((

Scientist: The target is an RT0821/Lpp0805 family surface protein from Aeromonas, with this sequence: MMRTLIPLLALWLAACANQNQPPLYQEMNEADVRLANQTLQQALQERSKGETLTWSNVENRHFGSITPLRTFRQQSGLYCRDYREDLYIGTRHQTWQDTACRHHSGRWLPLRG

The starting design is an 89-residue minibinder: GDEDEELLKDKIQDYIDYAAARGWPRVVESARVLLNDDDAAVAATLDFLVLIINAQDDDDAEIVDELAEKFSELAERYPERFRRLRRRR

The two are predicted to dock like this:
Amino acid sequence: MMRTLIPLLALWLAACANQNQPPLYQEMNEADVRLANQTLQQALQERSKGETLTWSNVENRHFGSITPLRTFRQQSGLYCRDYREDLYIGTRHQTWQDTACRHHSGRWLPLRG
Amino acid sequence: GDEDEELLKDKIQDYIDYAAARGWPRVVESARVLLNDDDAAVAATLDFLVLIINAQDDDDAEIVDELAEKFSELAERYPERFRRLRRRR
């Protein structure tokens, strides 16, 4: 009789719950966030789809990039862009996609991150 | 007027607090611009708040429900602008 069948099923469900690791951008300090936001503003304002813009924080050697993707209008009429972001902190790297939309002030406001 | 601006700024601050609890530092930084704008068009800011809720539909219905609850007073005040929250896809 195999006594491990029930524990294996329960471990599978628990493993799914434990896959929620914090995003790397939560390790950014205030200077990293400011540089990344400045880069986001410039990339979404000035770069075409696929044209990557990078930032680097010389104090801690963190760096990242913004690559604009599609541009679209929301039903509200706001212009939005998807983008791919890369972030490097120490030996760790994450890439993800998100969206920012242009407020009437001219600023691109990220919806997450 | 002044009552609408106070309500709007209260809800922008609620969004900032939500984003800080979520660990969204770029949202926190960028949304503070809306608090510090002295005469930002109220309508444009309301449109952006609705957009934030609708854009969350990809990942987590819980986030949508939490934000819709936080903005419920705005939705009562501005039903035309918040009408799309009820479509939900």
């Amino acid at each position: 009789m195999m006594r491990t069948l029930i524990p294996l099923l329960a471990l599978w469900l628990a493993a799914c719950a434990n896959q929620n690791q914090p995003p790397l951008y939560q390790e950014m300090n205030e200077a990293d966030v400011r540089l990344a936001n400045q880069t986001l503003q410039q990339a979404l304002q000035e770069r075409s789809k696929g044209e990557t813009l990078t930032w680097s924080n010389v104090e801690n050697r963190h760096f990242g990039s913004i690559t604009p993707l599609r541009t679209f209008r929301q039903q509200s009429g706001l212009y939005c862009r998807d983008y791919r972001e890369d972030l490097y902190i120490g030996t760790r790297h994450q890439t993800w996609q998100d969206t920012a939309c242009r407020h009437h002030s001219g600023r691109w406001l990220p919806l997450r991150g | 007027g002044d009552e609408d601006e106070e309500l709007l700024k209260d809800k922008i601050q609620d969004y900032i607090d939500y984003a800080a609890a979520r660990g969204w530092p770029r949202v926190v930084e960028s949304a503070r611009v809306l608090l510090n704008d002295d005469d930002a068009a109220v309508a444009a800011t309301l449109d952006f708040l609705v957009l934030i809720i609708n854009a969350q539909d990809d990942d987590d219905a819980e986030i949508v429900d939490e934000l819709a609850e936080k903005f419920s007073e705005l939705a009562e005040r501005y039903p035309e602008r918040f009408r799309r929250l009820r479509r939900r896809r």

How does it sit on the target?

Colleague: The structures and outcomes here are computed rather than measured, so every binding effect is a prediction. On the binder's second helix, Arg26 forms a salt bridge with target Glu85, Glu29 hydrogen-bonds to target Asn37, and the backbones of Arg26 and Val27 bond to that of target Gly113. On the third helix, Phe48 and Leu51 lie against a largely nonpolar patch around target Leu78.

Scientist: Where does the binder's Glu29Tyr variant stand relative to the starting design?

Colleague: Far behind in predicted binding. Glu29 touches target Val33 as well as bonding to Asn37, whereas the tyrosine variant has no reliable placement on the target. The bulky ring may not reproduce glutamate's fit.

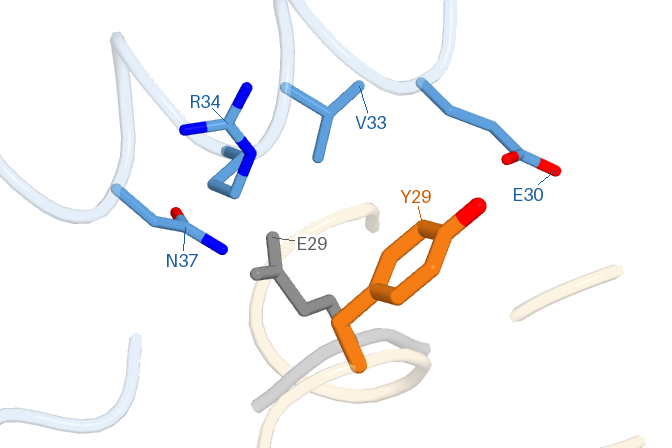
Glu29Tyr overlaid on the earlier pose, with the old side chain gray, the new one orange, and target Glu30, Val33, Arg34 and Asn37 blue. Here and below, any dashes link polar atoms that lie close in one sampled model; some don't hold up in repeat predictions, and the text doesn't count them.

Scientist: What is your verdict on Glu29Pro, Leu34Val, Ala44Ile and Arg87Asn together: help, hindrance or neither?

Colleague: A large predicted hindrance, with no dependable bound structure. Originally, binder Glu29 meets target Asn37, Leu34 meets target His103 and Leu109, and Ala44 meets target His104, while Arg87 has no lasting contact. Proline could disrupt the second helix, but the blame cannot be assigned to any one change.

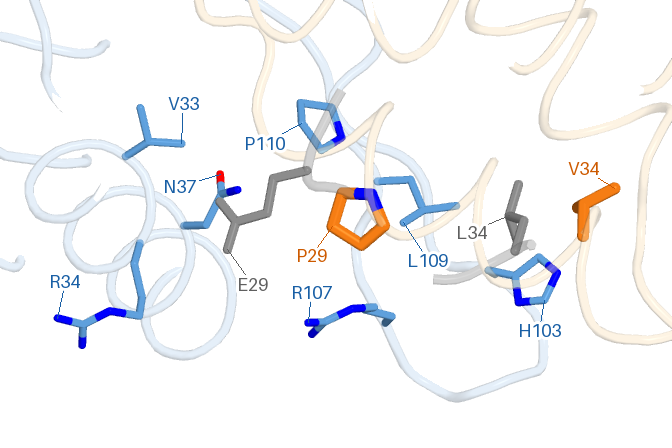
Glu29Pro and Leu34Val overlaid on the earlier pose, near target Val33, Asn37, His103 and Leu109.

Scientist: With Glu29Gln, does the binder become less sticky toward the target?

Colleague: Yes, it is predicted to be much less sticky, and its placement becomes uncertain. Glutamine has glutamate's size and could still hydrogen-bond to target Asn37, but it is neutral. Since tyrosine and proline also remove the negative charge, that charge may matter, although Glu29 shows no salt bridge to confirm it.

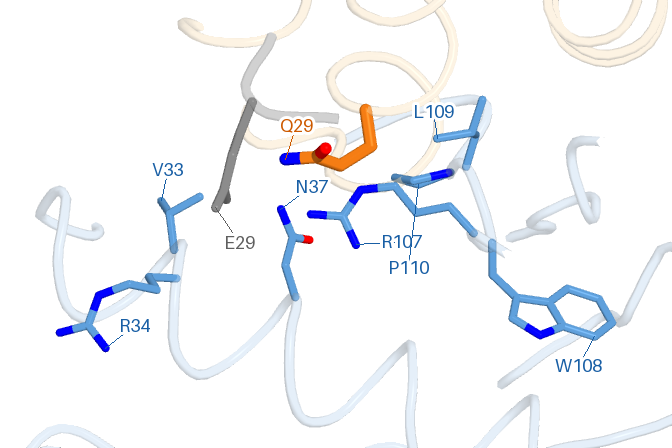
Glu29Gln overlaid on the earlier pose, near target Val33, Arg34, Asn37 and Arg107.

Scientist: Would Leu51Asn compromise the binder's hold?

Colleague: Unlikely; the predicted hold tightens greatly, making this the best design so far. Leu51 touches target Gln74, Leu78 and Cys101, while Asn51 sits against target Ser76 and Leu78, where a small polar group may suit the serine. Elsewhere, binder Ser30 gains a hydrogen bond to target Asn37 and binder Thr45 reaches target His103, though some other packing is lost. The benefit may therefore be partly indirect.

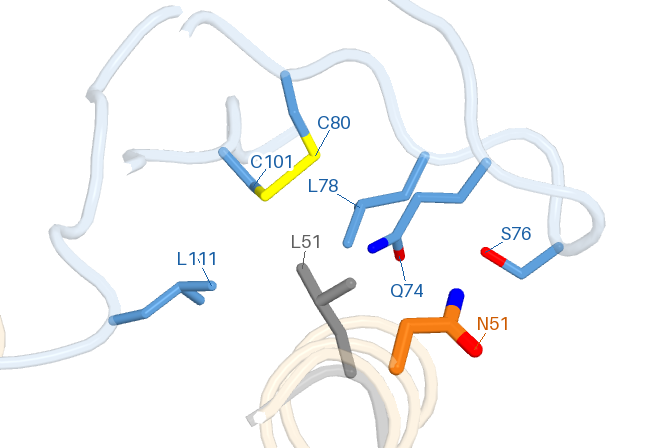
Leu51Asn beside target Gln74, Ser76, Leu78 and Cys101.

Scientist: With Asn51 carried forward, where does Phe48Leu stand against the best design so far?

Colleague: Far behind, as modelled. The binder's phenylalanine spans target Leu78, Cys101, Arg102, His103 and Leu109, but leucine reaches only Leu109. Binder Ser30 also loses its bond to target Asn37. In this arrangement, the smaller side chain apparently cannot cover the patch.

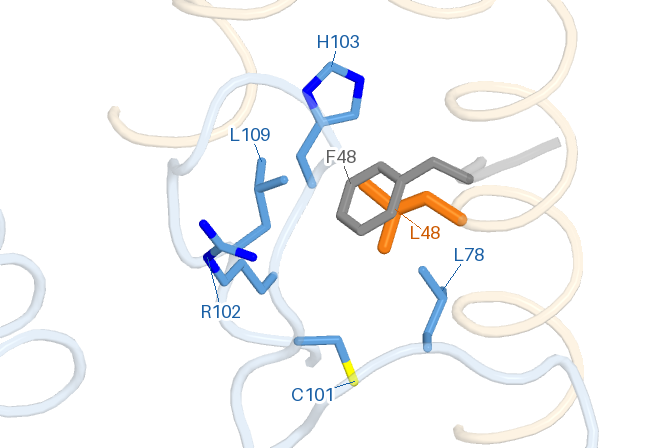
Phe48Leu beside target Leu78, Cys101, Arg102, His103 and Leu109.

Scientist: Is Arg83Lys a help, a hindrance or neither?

))

*The task:* All lines in the records above with "variant" need to be found and copied.

*Exercise answer:*
Scientist: Where does the binder's Glu29Tyr variant stand relative to the starting design?
Colleague: Far behind in predicted binding. Glu29 touches target Val33 as well as bonding to Asn37, whereas the tyrosine variant has no reliable placement on the target. The bulky ring may not reproduce glutamate's fit.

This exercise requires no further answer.